### [What is being asked]
Here are some records; quote them exactly, leaving out the pictures.

### [Data for the task]
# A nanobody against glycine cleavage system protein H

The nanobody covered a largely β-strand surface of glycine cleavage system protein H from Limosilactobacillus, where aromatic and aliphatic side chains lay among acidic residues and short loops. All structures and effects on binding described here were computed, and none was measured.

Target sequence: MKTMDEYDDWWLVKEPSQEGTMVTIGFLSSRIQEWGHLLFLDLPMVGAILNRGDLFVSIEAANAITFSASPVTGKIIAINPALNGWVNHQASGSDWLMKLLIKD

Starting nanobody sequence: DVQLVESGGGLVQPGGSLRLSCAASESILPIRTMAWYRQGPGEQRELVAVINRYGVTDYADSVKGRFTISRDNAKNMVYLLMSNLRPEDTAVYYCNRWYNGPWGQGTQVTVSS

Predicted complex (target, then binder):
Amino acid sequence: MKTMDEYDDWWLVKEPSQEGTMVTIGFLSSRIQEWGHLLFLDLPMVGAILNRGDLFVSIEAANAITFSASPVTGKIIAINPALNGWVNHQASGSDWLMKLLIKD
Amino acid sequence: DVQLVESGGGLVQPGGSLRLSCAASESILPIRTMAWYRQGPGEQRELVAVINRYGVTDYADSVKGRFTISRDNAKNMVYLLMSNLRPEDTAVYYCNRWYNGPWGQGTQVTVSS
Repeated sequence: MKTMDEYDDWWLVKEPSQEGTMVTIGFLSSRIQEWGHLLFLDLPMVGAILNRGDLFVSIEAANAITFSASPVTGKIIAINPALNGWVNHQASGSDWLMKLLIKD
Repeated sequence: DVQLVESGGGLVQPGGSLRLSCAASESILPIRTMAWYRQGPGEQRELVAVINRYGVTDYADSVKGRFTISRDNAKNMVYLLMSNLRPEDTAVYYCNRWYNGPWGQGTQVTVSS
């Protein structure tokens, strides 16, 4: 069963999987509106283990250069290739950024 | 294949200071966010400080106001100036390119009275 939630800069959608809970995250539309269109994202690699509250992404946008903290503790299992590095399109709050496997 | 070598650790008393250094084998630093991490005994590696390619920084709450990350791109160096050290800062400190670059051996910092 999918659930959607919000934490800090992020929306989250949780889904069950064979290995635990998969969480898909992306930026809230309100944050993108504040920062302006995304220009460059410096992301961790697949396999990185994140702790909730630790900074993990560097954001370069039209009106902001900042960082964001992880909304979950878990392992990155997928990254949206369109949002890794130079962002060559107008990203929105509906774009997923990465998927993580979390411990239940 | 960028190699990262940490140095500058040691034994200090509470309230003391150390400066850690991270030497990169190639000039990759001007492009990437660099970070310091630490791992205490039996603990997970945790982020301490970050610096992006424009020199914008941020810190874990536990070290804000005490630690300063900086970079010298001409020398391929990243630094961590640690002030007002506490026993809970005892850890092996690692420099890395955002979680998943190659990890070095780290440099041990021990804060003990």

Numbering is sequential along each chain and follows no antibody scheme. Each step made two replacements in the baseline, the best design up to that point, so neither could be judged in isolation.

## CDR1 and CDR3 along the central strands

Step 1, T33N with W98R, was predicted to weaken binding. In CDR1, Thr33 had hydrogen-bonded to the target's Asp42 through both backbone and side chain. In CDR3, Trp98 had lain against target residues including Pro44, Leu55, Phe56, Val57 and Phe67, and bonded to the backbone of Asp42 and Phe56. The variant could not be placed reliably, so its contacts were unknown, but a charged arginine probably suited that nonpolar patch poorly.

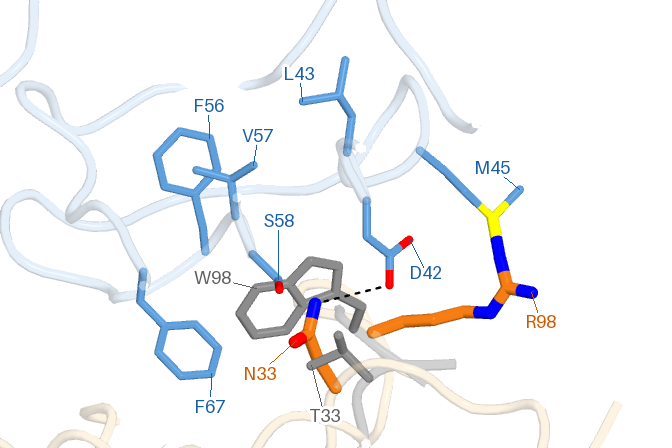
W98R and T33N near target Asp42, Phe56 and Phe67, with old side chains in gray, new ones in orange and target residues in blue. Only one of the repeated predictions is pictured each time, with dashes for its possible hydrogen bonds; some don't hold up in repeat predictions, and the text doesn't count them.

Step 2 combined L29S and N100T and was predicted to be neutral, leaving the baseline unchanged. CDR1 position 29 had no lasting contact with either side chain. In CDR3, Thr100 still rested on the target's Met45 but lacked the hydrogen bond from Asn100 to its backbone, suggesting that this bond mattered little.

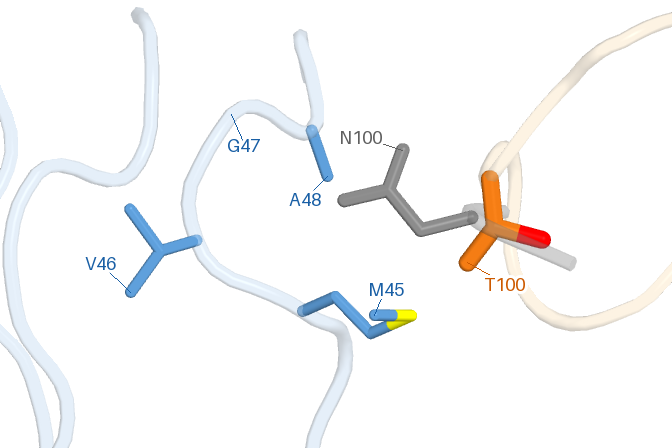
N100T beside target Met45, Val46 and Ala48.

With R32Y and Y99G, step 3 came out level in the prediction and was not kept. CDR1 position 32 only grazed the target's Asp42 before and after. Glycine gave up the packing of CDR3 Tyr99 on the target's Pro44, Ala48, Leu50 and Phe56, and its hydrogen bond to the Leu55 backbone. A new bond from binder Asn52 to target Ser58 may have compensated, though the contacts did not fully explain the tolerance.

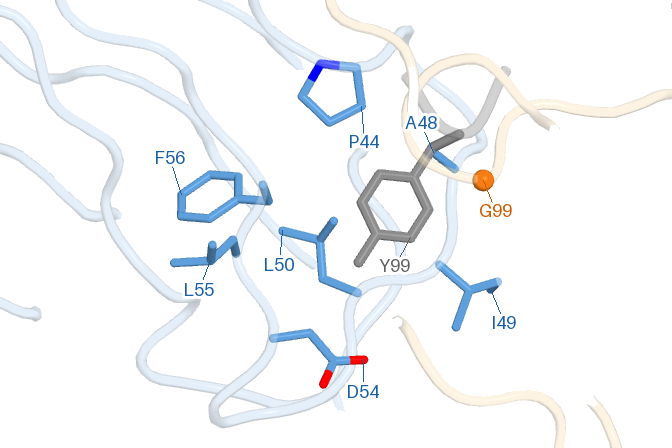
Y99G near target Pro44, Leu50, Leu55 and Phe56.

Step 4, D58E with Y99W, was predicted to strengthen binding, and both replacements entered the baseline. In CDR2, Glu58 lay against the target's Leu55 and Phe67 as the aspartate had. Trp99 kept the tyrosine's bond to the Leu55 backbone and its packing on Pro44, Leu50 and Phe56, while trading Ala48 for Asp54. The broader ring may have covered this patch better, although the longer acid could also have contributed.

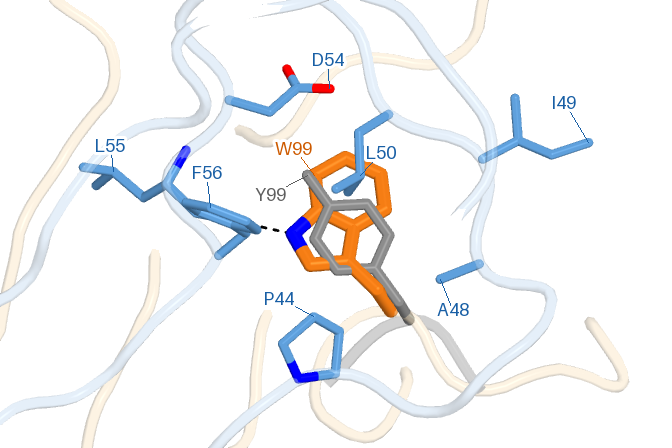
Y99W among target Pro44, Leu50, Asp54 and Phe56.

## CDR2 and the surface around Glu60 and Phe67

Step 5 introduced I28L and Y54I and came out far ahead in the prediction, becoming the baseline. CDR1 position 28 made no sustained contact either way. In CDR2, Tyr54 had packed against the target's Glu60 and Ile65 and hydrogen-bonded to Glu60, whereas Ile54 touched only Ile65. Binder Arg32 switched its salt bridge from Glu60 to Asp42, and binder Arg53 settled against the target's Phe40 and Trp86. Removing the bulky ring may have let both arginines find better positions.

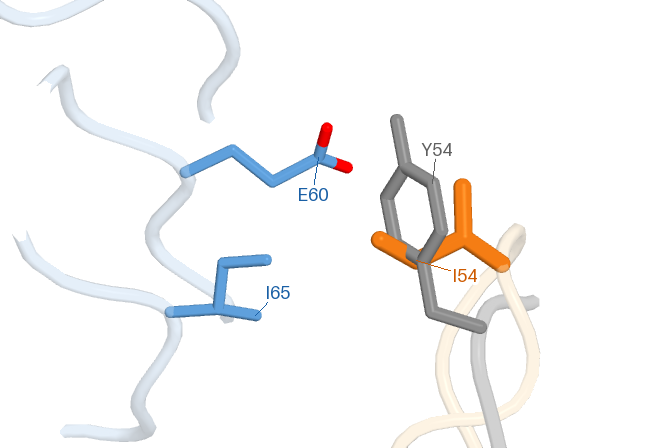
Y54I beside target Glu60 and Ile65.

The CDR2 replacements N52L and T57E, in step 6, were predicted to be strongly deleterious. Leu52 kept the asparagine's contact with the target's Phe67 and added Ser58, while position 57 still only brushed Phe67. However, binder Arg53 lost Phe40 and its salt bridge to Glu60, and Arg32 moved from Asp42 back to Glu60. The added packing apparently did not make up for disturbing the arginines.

### [Exercise solution]
# A nanobody against glycine cleavage system protein H

The nanobody covered a largely β-strand surface of glycine cleavage system protein H from Limosilactobacillus, where aromatic and aliphatic side chains lay among acidic residues and short loops. All structures and effects on binding described here were computed, and none was measured.

Target sequence: MKTMDEYDDWWLVKEPSQEGTMVTIGFLSSRIQEWGHLLFLDLPMVGAILNRGDLFVSIEAANAITFSASPVTGKIIAINPALNGWVNHQASGSDWLMKLLIKD

Starting nanobody sequence: DVQLVESGGGLVQPGGSLRLSCAASESILPIRTMAWYRQGPGEQRELVAVINRYGVTDYADSVKGRFTISRDNAKNMVYLLMSNLRPEDTAVYYCNRWYNGPWGQGTQVTVSS

Predicted complex (target, then binder):
Amino acid sequence: MKTMDEYDDWWLVKEPSQEGTMVTIGFLSSRIQEWGHLLFLDLPMVGAILNRGDLFVSIEAANAITFSASPVTGKIIAINPALNGWVNHQASGSDWLMKLLIKD
Amino acid sequence: DVQLVESGGGLVQPGGSLRLSCAASESILPIRTMAWYRQGPGEQRELVAVINRYGVTDYADSVKGRFTISRDNAKNMVYLLMSNLRPEDTAVYYCNRWYNGPWGQGTQVTVSS
Repeated sequence: MKTMDEYDDWWLVKEPSQEGTMVTIGFLSSRIQEWGHLLFLDLPMVGAILNRGDLFVSIEAANAITFSASPVTGKIIAINPALNGWVNHQASGSDWLMKLLIKD
Repeated sequence: DVQLVESGGGLVQPGGSLRLSCAASESILPIRTMAWYRQGPGEQRELVAVINRYGVTDYADSVKGRFTISRDNAKNMVYLLMSNLRPEDTAVYYCNRWYNGPWGQGTQVTVSS
């Protein structure tokens, strides 16, 4: 069963999987509106283990250069290739950024 | 294949200071966010400080106001100036390119009275 939630800069959608809970995250539309269109994202690699509250992404946008903290503790299992590095399109709050496997 | 070598650790008393250094084998630093991490005994590696390619920084709450990350791109160096050290800062400190670059051996910092 999918659930959607919000934490800090992020929306989250949780889904069950064979290995635990998969969480898909992306930026809230309100944050993108504040920062302006995304220009460059410096992301961790697949396999990185994140702790909730630790900074993990560097954001370069039209009106902001900042960082964001992880909304979950878990392992990155997928990254949206369109949002890794130079962002060559107008990203929105509906774009997923990465998927993580979390411990239940 | 960028190699990262940490140095500058040691034994200090509470309230003391150390400066850690991270030497990169190639000039990759001007492009990437660099970070310091630490791992205490039996603990997970945790982020301490970050610096992006424009020199914008941020810190874990536990070290804000005490630690300063900086970079010298001409020398391929990243630094961590640690002030007002506490026993809970005892850890092996690692420099890395955002979680998943190659990890070095780290440099041990021990804060003990």

Numbering is sequential along each chain and follows no antibody scheme. Each step made two replacements in the baseline, the best design up to that point, so neither could be judged in isolation.

## CDR1 and CDR3 along the central strands

Step 1, T33N with W98R, was predicted to weaken binding. In CDR1, Thr33 had hydrogen-bonded to the target's Asp42 through both backbone and side chain. In CDR3, Trp98 had lain against target residues including Pro44, Leu55, Phe56, Val57 and Phe67, and bonded to the backbone of Asp42 and Phe56. The variant could not be placed reliably, so its contacts were unknown, but a charged arginine probably suited that nonpolar patch poorly.

W98R and T33N near target Asp42, Phe56 and Phe67, with old side chains in gray, new ones in orange and target residues in blue. Only one of the repeated predictions is pictured each time, with dashes for its possible hydrogen bonds; some don't hold up in repeat predictions, and the text doesn't count them.

Step 2 combined L29S and N100T and was predicted to be neutral, leaving the baseline unchanged. CDR1 position 29 had no lasting contact with either side chain. In CDR3, Thr100 still rested on the target's Met45 but lacked the hydrogen bond from Asn100 to its backbone, suggesting that this bond mattered little.

N100T beside target Met45, Val46 and Ala48.

With R32Y and Y99G, step 3 came out level in the prediction and was not kept. CDR1 position 32 only grazed the target's Asp42 before and after. Glycine gave up the packing of CDR3 Tyr99 on the target's Pro44, Ala48, Leu50 and Phe56, and its hydrogen bond to the Leu55 backbone. A new bond from binder Asn52 to target Ser58 may have compensated, though the contacts did not fully explain the tolerance.

Y99G near target Pro44, Leu50, Leu55 and Phe56.

Step 4, D58E with Y99W, was predicted to strengthen binding, and both replacements entered the baseline. In CDR2, Glu58 lay against the target's Leu55 and Phe67 as the aspartate had. Trp99 kept the tyrosine's bond to the Leu55 backbone and its packing on Pro44, Leu50 and Phe56, while trading Ala48 for Asp54. The broader ring may have covered this patch better, although the longer acid could also have contributed.

Y99W among target Pro44, Leu50, Asp54 and Phe56.

## CDR2 and the surface around Glu60 and Phe67

Step 5 introduced I28L and Y54I and came out far ahead in the prediction, becoming the baseline. CDR1 position 28 made no sustained contact either way. In CDR2, Tyr54 had packed against the target's Glu60 and Ile65 and hydrogen-bonded to Glu60, whereas Ile54 touched only Ile65. Binder Arg32 switched its salt bridge from Glu60 to Asp42, and binder Arg53 settled against the target's Phe40 and Trp86. Removing the bulky ring may have let both arginines find better positions.

Y54I beside target Glu60 and Ile65.

The CDR2 replacements N52L and T57E, in step 6, were predicted to be strongly deleterious. Leu52 kept the asparagine's contact with the target's Phe67 and added Ser58, while position 57 still only brushed Phe67. However, binder Arg53 lost Phe40 and its salt bridge to Glu60, and Arg32 moved from Asp42 back to Glu60. The added packing apparently did not make up for disturbing the arginines.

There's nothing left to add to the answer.